Legal and Ethical Concepts

HIPAA (Health Insurance Portability and Accountability Act)
  • Establishes standards for protecting sensitive patient data and mandates adherence to security regulations.
  • Requires a legal form signed by the patient, confirming the provision of data protection.
Professional Liability
  • Dental hygienists are legally accountable for actions as defined by their state’s Dental Hygiene Practice Act.
Scope of Practice
  • Dental hygienists must operate within the legal parameters established by state laws and licensure requirements. Some states allow for unsupervised practice under specific conditions.
Standard of Care
  • Refers to the expected level of clinical performance for safe and ethical practice, based on current evidence and practices. Any deviation can be viewed as negligence.
Informed Consent
  • Essential communication with the patient about treatment options prior to the signed agreement for procedures.
  • Implied consent applies to examination settings but must be clarified to the patient.
  • Patients must be informed about potential consequences of refusing treatment.

Ethical Considerations

  • Ensure respect for each patient and maintain effective communication among care parties.
  • Continuous education to stay current with standards of care.
  • Ability to identify reporting needs for unacceptable practices.
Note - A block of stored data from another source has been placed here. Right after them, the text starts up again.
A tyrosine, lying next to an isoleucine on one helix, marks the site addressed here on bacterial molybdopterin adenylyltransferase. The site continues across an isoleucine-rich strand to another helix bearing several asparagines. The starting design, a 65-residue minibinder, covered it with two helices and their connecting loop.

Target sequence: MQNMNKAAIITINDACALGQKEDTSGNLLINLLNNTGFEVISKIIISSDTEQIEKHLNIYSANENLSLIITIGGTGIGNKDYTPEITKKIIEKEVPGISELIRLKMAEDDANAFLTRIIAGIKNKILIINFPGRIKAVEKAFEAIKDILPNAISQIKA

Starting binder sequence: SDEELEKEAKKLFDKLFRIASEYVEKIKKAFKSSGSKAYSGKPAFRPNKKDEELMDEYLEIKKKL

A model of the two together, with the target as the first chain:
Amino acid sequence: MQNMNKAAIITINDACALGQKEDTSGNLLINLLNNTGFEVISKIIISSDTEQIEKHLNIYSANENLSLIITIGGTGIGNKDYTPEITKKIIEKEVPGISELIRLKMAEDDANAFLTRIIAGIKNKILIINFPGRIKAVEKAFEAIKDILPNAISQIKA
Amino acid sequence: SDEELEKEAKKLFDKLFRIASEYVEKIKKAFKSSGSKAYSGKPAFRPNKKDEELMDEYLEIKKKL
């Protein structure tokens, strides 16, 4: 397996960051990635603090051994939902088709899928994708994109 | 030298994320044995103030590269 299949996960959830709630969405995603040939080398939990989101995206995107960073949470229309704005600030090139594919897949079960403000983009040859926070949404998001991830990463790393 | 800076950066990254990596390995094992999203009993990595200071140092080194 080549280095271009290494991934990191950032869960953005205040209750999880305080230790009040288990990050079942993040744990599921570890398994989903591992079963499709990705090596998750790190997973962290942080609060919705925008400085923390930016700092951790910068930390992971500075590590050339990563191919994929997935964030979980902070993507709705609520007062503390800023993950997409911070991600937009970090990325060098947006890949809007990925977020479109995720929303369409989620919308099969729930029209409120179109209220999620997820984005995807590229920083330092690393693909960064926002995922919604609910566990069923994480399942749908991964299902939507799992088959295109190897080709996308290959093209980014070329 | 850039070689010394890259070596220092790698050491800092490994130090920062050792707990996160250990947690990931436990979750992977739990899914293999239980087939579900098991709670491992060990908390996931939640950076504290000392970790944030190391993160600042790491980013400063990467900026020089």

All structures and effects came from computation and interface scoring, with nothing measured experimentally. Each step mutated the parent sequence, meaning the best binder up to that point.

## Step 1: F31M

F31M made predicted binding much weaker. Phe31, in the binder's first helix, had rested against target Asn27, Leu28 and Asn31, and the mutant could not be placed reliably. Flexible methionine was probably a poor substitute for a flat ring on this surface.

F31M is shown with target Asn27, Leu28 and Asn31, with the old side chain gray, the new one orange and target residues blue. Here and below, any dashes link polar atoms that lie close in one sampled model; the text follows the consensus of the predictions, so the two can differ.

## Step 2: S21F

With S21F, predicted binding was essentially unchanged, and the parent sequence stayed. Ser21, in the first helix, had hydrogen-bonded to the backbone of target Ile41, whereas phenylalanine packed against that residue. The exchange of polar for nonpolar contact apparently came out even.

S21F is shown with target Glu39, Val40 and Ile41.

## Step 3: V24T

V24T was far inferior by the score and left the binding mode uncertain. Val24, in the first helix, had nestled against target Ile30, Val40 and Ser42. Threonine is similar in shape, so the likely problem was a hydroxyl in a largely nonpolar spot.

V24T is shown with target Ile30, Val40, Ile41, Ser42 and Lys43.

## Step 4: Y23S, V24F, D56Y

RCTC Treatment/Care Plan Protocol

  • Introduced a new Treatment Plan Worksheet in 2024 including:
    • Risk factors checklist for diagnosis determination.
    • Periodontal status/diagnosis and caries risk assessment guidelines.
    • Fluoride recommendations and patient oral care goals.

Recap of Key Concepts

Scope of Practice
  • Dental hygienists are licensed experts supporting preventive dental care and hygiene, supervised by dentists, except in specific states like Minnesota where independent practice may be allowed.
Dental Hygiene Diagnosis
  • Defined by ADHA as identifying health behaviors, attitudes, and care needs where a dental hygienist is qualified to provide care.
  • Communication is vital for trust-building; discussing health status, treatment options, expected outcomes, and the patient’s decision-making role.

Case Study: Assessment Data for Joe Smith

  • Patient Profile: 48-year-old male.
    • Health History: Non-smoker, no medications, low-carb diet, regular exercise.
    • Blood Pressure: 132/74, Pulse: 78.
    • Caries Risk Assessment: No recent caries; regular dental visits; localized recession noted.
    • Radiographs: Full mouth X-rays from 2023, bitewings 6/2024; no loss of bone density observed.
    • Clinical Exam: Free gingiva is healthy with some rolled margins; attached gingiva has proper firmness and stippling; plaque manageable with localized biofilm concerns.